TASK REQUIREMENTS
Your answer is to be every line of the material that includes the string "MSSETPSIAHDGRHSKEAELRRQLGAEVRALQSATDAVDAATAERLGINRTDLHCLDVLTQRDSAAPSELAAALGLTTGSVTAMLDRLARLGYLTREPDPQDRRKSVVRATEETRRGAADLYGPLAEEGAALMARYSLPELELLVDFLRRNRELQERHAERLRERAG".

EXCERPTED RECORDS
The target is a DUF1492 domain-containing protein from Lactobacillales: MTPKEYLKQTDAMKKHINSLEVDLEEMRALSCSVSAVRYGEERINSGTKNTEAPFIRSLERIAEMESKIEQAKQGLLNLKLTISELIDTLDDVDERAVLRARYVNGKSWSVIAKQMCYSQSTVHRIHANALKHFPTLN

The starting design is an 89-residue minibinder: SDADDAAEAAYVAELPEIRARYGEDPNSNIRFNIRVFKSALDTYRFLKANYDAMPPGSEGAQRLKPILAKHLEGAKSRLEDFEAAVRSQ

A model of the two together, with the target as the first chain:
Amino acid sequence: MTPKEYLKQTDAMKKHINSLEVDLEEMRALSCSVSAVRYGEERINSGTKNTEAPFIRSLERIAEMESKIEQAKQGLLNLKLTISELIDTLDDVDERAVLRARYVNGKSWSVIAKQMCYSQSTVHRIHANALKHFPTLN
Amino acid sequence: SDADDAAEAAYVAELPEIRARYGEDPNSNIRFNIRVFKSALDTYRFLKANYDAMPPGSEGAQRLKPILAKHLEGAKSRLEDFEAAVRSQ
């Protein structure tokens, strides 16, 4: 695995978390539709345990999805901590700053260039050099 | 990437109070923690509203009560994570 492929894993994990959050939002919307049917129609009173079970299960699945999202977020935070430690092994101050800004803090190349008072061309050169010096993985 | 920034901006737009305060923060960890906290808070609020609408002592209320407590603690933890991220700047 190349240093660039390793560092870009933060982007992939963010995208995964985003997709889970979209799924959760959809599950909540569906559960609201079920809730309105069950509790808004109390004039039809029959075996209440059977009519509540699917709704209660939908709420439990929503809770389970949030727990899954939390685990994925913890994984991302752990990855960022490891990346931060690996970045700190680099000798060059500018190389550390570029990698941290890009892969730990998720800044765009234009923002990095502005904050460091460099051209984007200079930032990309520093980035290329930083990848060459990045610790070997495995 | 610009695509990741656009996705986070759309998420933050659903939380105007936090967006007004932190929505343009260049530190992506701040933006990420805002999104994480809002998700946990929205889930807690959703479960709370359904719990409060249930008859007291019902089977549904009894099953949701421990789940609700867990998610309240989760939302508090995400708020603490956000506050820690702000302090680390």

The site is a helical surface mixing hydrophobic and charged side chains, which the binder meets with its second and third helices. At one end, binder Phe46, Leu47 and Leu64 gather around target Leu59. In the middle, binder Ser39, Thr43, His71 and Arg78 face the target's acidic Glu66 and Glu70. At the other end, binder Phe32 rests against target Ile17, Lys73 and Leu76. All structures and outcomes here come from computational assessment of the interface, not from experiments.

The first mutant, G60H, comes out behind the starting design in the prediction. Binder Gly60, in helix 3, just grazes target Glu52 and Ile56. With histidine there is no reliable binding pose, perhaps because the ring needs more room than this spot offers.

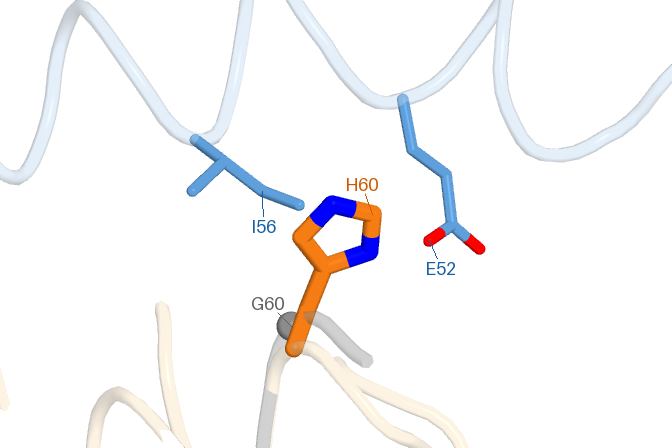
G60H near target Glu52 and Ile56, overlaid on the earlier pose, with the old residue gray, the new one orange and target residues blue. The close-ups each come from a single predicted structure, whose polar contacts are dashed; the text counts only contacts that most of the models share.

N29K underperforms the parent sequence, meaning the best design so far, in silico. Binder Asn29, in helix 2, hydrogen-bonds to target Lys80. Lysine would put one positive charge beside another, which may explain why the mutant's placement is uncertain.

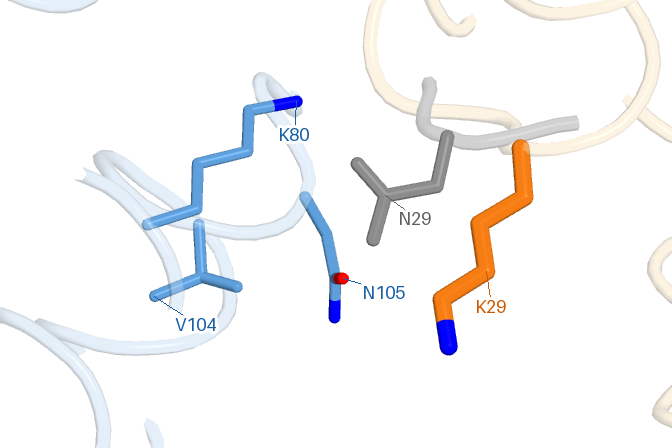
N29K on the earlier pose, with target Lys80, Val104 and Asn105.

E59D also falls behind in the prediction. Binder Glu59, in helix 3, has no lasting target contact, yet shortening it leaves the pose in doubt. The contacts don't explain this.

...

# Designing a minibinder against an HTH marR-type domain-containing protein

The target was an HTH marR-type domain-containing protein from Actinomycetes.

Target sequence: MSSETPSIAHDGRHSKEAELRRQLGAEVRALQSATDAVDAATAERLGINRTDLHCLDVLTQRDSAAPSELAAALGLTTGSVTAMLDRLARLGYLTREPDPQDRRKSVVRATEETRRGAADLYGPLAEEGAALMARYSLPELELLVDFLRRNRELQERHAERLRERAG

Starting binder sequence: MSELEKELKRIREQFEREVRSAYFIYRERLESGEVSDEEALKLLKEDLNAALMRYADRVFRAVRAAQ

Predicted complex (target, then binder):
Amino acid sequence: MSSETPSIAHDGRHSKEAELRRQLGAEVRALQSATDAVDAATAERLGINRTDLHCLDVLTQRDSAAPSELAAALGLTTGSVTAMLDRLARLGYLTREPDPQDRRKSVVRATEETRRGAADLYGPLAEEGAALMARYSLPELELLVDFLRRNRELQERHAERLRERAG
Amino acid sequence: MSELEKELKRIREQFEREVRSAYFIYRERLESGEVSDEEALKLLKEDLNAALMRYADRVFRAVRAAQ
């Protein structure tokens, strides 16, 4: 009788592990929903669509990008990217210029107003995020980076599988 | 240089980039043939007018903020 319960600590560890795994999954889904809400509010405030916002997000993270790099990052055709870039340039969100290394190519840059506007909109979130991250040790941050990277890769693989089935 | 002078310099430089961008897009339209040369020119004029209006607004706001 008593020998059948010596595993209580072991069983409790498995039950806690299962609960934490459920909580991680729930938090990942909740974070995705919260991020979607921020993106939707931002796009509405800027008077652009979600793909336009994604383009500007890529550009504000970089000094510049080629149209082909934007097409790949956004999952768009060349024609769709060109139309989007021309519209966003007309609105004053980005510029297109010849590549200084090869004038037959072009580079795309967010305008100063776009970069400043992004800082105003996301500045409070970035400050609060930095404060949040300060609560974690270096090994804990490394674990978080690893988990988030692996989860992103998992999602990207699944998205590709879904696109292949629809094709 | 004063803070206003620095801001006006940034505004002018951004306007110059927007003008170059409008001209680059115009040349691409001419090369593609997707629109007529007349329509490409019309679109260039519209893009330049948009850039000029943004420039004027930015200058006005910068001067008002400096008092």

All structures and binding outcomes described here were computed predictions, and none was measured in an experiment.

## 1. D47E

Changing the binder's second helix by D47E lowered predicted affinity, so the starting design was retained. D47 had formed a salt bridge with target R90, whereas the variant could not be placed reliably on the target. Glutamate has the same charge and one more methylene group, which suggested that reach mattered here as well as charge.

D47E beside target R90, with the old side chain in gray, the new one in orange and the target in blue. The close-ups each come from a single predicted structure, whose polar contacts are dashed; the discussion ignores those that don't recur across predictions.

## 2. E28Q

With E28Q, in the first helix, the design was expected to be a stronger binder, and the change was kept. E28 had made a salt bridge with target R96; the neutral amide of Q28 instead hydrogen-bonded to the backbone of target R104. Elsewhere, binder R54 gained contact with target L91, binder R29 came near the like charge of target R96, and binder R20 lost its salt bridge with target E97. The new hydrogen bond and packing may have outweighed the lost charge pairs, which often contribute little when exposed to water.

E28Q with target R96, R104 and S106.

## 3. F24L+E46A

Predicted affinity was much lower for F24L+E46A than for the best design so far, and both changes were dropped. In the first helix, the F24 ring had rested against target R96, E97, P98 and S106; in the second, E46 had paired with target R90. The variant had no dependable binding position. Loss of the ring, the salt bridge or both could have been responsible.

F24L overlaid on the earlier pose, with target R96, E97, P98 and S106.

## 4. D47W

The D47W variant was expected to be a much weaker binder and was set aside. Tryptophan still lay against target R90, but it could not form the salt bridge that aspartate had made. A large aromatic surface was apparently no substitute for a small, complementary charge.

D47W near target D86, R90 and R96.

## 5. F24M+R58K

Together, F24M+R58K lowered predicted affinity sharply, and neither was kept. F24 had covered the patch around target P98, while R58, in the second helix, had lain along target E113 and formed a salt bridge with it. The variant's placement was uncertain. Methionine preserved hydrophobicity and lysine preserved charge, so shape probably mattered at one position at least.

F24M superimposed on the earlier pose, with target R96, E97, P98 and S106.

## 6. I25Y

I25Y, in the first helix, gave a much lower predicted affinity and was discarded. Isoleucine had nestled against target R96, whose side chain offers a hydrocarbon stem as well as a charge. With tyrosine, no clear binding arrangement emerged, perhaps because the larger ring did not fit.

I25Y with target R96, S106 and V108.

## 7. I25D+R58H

SOLUTION TO THE EXERCISE
Target sequence: MSSETPSIAHDGRHSKEAELRRQLGAEVRALQSATDAVDAATAERLGINRTDLHCLDVLTQRDSAAPSELAAALGLTTGSVTAMLDRLARLGYLTREPDPQDRRKSVVRATEETRRGAADLYGPLAEEGAALMARYSLPELELLVDFLRRNRELQERHAERLRERAG
Amino acid sequence: MSSETPSIAHDGRHSKEAELRRQLGAEVRALQSATDAVDAATAERLGINRTDLHCLDVLTQRDSAAPSELAAALGLTTGSVTAMLDRLARLGYLTREPDPQDRRKSVVRATEETRRGAADLYGPLAEEGAALMARYSLPELELLVDFLRRNRELQERHAERLRERAG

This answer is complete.